Content starts

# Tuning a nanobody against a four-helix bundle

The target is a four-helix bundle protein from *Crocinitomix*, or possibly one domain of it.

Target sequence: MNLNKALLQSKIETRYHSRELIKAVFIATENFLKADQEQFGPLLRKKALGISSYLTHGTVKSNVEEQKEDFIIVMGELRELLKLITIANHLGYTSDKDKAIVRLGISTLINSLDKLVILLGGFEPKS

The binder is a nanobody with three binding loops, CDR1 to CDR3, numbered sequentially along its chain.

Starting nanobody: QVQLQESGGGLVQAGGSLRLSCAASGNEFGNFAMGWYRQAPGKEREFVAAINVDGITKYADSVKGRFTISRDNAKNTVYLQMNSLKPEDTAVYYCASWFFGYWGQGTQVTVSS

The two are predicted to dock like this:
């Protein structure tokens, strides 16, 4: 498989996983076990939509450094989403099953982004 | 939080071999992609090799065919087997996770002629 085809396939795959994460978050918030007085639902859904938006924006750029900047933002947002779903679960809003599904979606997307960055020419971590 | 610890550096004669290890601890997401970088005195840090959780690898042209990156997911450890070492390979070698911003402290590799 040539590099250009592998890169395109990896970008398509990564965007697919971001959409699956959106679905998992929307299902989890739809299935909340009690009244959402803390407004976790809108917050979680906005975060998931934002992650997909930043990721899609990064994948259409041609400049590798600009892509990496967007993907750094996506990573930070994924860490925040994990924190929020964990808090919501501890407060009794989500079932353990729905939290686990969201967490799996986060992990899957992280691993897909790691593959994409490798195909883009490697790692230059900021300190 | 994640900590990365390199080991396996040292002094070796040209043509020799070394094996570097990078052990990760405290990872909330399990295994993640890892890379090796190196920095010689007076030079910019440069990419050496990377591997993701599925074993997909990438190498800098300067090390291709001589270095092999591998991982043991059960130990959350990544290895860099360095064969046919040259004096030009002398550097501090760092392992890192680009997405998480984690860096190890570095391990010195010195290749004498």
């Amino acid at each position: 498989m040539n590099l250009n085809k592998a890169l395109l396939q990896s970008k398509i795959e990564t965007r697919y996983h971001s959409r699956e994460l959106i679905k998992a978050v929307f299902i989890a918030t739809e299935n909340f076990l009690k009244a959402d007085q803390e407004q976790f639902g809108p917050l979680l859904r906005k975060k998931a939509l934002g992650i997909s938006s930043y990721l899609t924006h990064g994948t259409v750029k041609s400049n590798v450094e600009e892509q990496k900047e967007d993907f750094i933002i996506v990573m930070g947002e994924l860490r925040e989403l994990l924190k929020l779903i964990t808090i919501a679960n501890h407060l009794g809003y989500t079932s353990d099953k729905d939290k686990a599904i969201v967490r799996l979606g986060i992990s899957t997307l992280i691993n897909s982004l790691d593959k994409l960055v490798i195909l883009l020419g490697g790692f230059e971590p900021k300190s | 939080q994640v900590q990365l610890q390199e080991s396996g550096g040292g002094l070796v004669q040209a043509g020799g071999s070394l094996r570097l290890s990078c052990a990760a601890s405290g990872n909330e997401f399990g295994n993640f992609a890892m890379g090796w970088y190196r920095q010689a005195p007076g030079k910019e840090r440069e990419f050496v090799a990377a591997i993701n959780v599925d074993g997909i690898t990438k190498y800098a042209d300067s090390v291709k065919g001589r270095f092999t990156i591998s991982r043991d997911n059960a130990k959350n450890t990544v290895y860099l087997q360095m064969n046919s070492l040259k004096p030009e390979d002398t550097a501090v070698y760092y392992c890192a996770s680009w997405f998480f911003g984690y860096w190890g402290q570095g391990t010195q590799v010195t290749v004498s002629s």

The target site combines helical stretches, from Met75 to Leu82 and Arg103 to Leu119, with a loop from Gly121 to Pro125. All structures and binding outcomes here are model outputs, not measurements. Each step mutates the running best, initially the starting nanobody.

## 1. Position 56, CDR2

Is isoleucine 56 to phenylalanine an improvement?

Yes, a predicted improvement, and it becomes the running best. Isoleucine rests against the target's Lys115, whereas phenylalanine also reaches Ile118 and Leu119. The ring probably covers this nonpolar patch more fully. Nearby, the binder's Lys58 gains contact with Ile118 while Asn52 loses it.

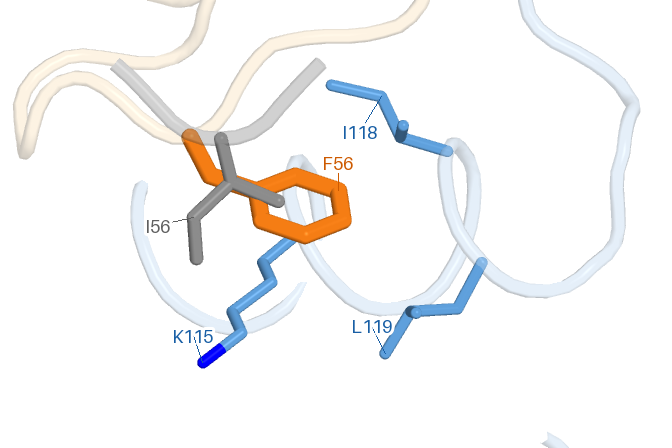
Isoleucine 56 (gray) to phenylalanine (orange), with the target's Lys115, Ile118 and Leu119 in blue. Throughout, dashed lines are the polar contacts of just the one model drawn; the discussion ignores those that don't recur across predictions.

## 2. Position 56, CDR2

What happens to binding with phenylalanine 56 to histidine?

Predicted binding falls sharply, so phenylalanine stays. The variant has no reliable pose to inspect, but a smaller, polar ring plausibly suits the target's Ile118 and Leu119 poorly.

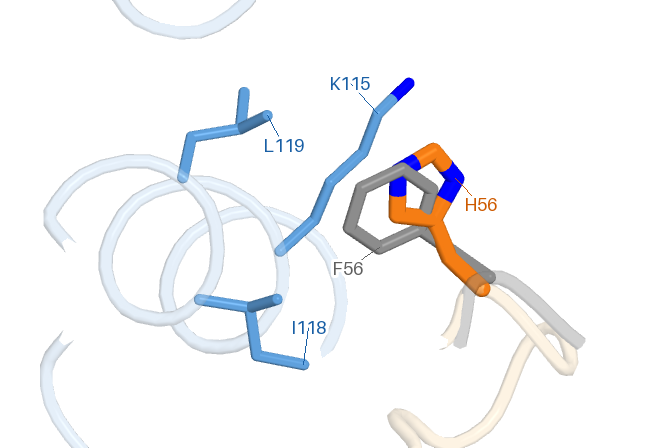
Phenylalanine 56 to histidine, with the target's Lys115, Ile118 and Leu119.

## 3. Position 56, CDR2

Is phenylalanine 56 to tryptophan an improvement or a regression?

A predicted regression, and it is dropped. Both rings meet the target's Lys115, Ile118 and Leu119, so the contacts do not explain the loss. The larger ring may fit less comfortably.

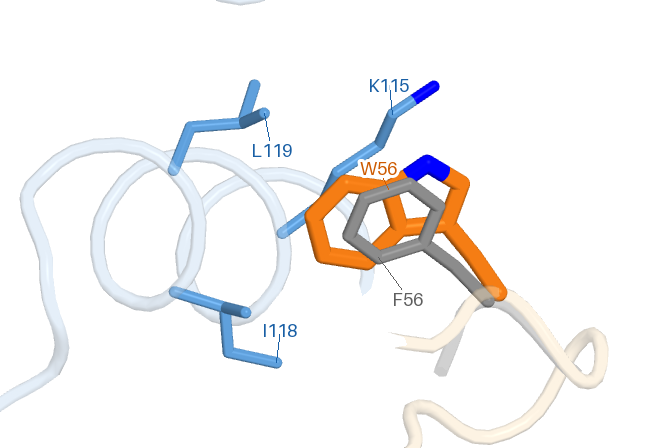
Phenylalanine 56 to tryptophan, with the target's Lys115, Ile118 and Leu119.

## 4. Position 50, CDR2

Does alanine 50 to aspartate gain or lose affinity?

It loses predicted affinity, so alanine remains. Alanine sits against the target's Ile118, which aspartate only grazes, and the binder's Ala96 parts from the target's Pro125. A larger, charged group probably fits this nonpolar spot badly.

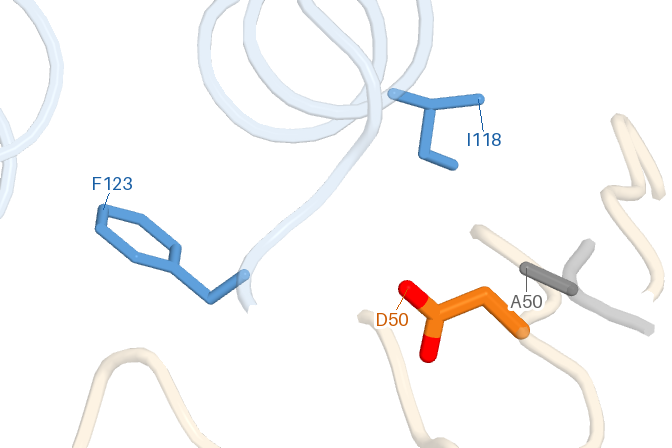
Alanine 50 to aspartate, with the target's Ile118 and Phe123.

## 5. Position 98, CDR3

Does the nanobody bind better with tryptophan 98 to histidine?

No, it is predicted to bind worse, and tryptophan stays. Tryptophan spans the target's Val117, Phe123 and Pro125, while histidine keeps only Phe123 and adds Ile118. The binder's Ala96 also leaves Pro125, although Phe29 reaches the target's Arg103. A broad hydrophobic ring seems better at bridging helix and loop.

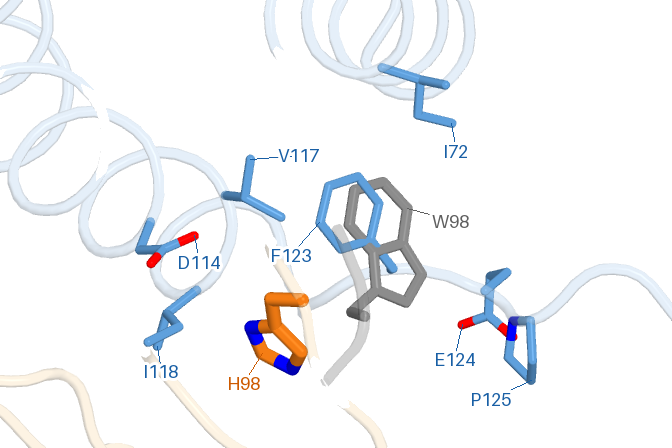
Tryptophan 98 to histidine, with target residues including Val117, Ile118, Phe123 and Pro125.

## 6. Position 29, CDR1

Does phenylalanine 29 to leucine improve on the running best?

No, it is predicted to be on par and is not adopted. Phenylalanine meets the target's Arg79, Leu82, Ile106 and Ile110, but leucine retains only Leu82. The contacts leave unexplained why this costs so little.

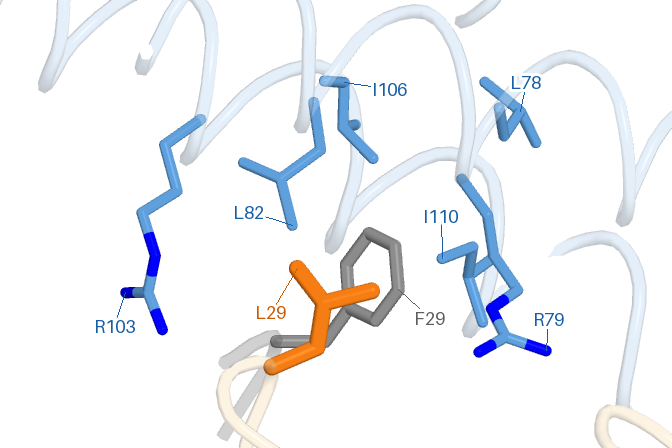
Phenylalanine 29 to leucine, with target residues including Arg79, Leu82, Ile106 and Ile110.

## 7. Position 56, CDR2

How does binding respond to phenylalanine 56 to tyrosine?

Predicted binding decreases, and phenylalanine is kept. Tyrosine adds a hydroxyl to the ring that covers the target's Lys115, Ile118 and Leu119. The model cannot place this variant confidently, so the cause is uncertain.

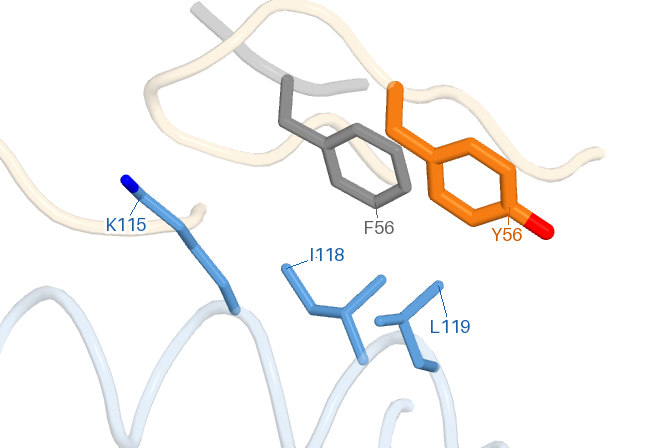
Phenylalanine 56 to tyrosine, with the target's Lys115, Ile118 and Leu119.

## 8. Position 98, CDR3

Content ends

EXERCISE REQUIREMENTS.
Which lines run from the one that holds "Does phenylalanine 29" to the final line of the records above? Return them exactly, and skip the pictures.

EXERCISE ANSWER.
Does phenylalanine 29 to leucine improve on the running best?

No, it is predicted to be on par and is not adopted. Phenylalanine meets the target's Arg79, Leu82, Ile106 and Ile110, but leucine retains only Leu82. The contacts leave unexplained why this costs so little.

Phenylalanine 29 to leucine, with target residues including Arg79, Leu82, Ile106 and Ile110.

## 7. Position 56, CDR2

How does binding respond to phenylalanine 56 to tyrosine?

Predicted binding decreases, and phenylalanine is kept. Tyrosine adds a hydroxyl to the ring that covers the target's Lys115, Ile118 and Leu119. The model cannot place this variant confidently, so the cause is uncertain.

Phenylalanine 56 to tyrosine, with the target's Lys115, Ile118 and Leu119.

## 8. Position 98, CDR3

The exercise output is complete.